An Audience of Consumers

During the last year, Transition to Digital has traced various aspects and issues regarding the creation, assembly and distribution of content. As engineers, it is our job to design, construct and maintain a reliable infrastructure to support broadcasting operations and business models. But in the final analysis, broadcasters do this for a single reason with one measure of success: the size of the audience.

It is a new era in broadcasting, a digital era. But, more has changed than just the technology. This “transition to digital” has shifted the balance of power in the entire media business to an audience of consumers. At a time when consumers have access to virtually any media, anywhere, at any time, where does TV fit in? Are broadcasters providing programming for audience entertainment, or providing a product available for consumption and purchase?

Push vs. Pull

For decades, broadcasting, by virtue of its underlying technology and business model, confined viewers’ choices in programming — whatever time it was delivered to your TV was the time you had to watch the show. Fair Use and VCRs introduced time shifting. Today, the object is to facilitate content consumption anywhere, at any time, on any device.

In a push environment, the news crawl or the game’s clock and score are visible whether you want to see it. For example, it’s easy to get lured away from the program when something catches your eye in the “crawl” at the bottom of the screen, and passes by before you can read it.

But, in a pull environment, you would be able turn the crawl and score on or off. Or better yet, you could customize the crawl so it only presents the information you want when you want it. You, the consumer, would be in control.

The paradigm shift of program element assembly in a DTV receiver allows this to happen. Programs are no longer delivered as composite signals but as Packets in an MPEG transport stream. The capability is not quite available yet, but this will eventually enable a consumer to control how program elements are presented.

Three Views

At this point in time, three fundamental modes of consumption coexist. TV has been used for passive entertainment and reception of information. Viewers sit back, more than three feet from the display, and passively enjoy a program.

With the PC, noses are pressed up almost against the screen, less than 18 inches away. Pushing keys and clicking the mouse, consumer interaction is the normal mode of active consumption.

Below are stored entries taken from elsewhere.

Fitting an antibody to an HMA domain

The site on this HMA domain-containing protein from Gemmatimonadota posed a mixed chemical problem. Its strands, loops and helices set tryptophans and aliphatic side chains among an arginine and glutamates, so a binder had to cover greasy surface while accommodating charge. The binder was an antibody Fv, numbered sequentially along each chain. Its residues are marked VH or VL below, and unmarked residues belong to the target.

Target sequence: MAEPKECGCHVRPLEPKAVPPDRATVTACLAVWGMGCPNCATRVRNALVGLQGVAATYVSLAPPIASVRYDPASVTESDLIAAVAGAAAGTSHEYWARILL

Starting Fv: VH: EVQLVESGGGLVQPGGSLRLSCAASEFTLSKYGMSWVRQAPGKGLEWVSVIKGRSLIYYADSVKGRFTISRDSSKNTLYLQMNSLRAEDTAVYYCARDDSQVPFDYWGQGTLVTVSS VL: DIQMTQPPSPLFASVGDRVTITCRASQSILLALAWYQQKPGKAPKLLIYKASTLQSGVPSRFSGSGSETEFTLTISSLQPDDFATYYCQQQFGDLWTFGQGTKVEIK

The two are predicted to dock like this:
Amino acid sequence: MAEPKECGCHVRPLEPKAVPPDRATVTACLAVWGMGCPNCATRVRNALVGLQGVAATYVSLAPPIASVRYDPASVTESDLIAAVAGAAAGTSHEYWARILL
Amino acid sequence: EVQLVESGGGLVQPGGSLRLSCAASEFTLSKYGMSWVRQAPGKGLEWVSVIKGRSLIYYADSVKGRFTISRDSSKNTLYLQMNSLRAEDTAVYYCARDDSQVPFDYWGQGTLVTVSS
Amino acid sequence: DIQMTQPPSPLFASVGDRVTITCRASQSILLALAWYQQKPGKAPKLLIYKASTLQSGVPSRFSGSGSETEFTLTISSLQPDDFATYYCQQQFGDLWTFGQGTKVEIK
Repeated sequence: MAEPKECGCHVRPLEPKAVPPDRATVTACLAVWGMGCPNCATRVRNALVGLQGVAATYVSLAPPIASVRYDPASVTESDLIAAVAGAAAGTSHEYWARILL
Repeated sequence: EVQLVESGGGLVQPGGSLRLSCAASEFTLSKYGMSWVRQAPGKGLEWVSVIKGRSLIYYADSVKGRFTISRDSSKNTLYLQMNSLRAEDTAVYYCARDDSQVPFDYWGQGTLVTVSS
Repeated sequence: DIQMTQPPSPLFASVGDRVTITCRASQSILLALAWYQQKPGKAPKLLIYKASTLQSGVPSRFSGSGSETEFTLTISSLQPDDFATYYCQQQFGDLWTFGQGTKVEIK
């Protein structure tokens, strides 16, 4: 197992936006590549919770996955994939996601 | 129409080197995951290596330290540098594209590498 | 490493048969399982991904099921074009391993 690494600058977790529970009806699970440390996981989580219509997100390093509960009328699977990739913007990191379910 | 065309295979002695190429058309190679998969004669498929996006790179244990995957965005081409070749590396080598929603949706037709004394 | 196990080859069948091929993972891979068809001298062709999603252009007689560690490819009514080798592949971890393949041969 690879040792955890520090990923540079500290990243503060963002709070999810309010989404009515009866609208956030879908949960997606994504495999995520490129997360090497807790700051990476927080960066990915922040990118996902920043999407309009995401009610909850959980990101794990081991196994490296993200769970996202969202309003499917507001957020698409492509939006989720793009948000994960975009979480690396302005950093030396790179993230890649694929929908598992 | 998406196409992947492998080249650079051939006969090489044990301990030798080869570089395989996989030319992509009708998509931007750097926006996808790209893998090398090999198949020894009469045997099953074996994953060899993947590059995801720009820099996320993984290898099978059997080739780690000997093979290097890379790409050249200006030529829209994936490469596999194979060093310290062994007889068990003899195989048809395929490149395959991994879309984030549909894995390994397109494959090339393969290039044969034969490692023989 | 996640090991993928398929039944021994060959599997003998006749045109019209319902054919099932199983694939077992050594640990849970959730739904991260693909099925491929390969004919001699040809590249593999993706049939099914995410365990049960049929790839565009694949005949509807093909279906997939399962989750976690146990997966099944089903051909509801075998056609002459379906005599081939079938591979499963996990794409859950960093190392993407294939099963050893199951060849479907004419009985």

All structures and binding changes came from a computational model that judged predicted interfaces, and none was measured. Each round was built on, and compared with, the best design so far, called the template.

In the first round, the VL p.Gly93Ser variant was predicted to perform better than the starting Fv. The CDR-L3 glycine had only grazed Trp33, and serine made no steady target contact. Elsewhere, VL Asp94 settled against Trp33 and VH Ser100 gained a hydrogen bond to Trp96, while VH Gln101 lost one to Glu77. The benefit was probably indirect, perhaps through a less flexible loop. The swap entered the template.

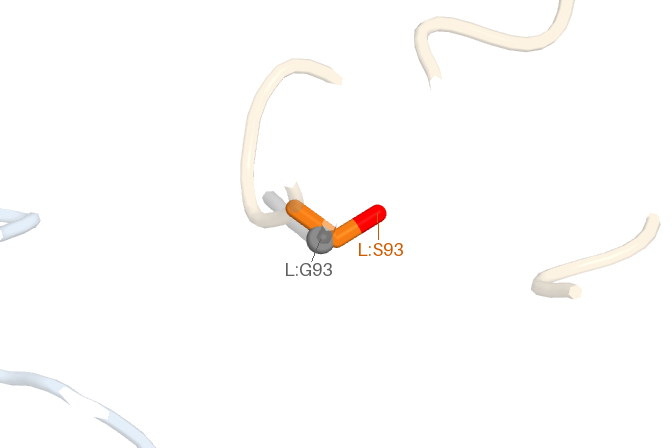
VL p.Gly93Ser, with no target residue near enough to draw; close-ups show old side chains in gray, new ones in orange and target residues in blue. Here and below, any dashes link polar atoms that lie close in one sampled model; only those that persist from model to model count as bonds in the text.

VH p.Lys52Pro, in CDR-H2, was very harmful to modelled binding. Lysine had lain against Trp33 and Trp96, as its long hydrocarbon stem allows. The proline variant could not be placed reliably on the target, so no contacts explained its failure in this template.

Personal communication devices are mobile, hand held and self powered. They serve three functions: ease of use, mobile consumption and lifeline communication.

Convergence is not about receiving media on one device. It’s about getting that one piece of content to all three types of devices.

Two ways to get there

There are two general scenarios from the consumer’s point of view. Either content is available on all three channels, or content is transferred among all three devices.

In the first case, broadcasters must implement multiplatform production for each consumption scenario. The same audio, video and graphics content must be formatted for each consumption device.

This requires careful workflow mapping and process analysis to design an infrastructure that will support multiplatform production and distribution. The study is very similar to a Six Sigma or ISO 9000 effort. As a reference point, an in-depth understanding and documentation of how current infrastructure supports production workflow and content distribution is required.

Definition of goals is an integral part of the design process. What content is targeted for what kind of devices? For example, if you are going to simulcast a live event over the air, on the Web and to cell phones, what combination of infrastructure architecture and workflow processes is most efficient?

In another origination scenario, a pre-produced program may be offered for download the day after its initial airing. This would require a different infrastructure and workflow than the simulcast scenario if the broadcasting operation were to operate at maximum efficiency.

In many cases, the content is delivered to the consumer and then “ported” to each device. A networked consumer electronics environment is enabling this ability.

Connected

Personal Home Digital Networks enable the consumer to move content to any device. DRM and format conversion are at the core of interoperability and will determine content accessibility. There are two approaches, TV-centric or PC-centric.

In a TV-centric implementation, the DTV is the control interface, the “GUI,” to all network functionality. Using the remote control, recording can be scheduled and content transparently format converted and copied to other devices. Communication with a PC and other devices will be necessary to move content. The DTV will need an IP address and port to facilitate its network integration.

When a PC is the network interface, DTV information, such as PSIP, will have to be available for the control application. An on-line DTV with an appropriate data availability software application will support this. The PC will have to be networked with all the consumer electronics devices.

Copy control and protection will be necessary in both instances. And unless all devices are plug-n-play, there will be a steep consumer learning curve.

A Solution

The Digital Living Network Alliance (DLNA) is working toward a networked environment where consumer electronics, personal computers and mobile devices can seamlessly share content. The alliance has published the DNLA Home Networked Device Interoperability Guidelines that specify building blocks that can be used to design equipment and software applications that enable personal media, such as images, audio and video, to be seamlessly used across all devices.

For the remainder of this year, Transition to Digital will focus on the empowerment of the audience of consumers and how this impacts broadcasters. Topics will include security and copy protection, consumer device interfaces, interactivity, recommender applications, surround sound and other emerging trends and technologies that put the audience in control. Also examined will be the fundamental shift in the broadcasting model and how these new features impact the production and broadcast infrastructure.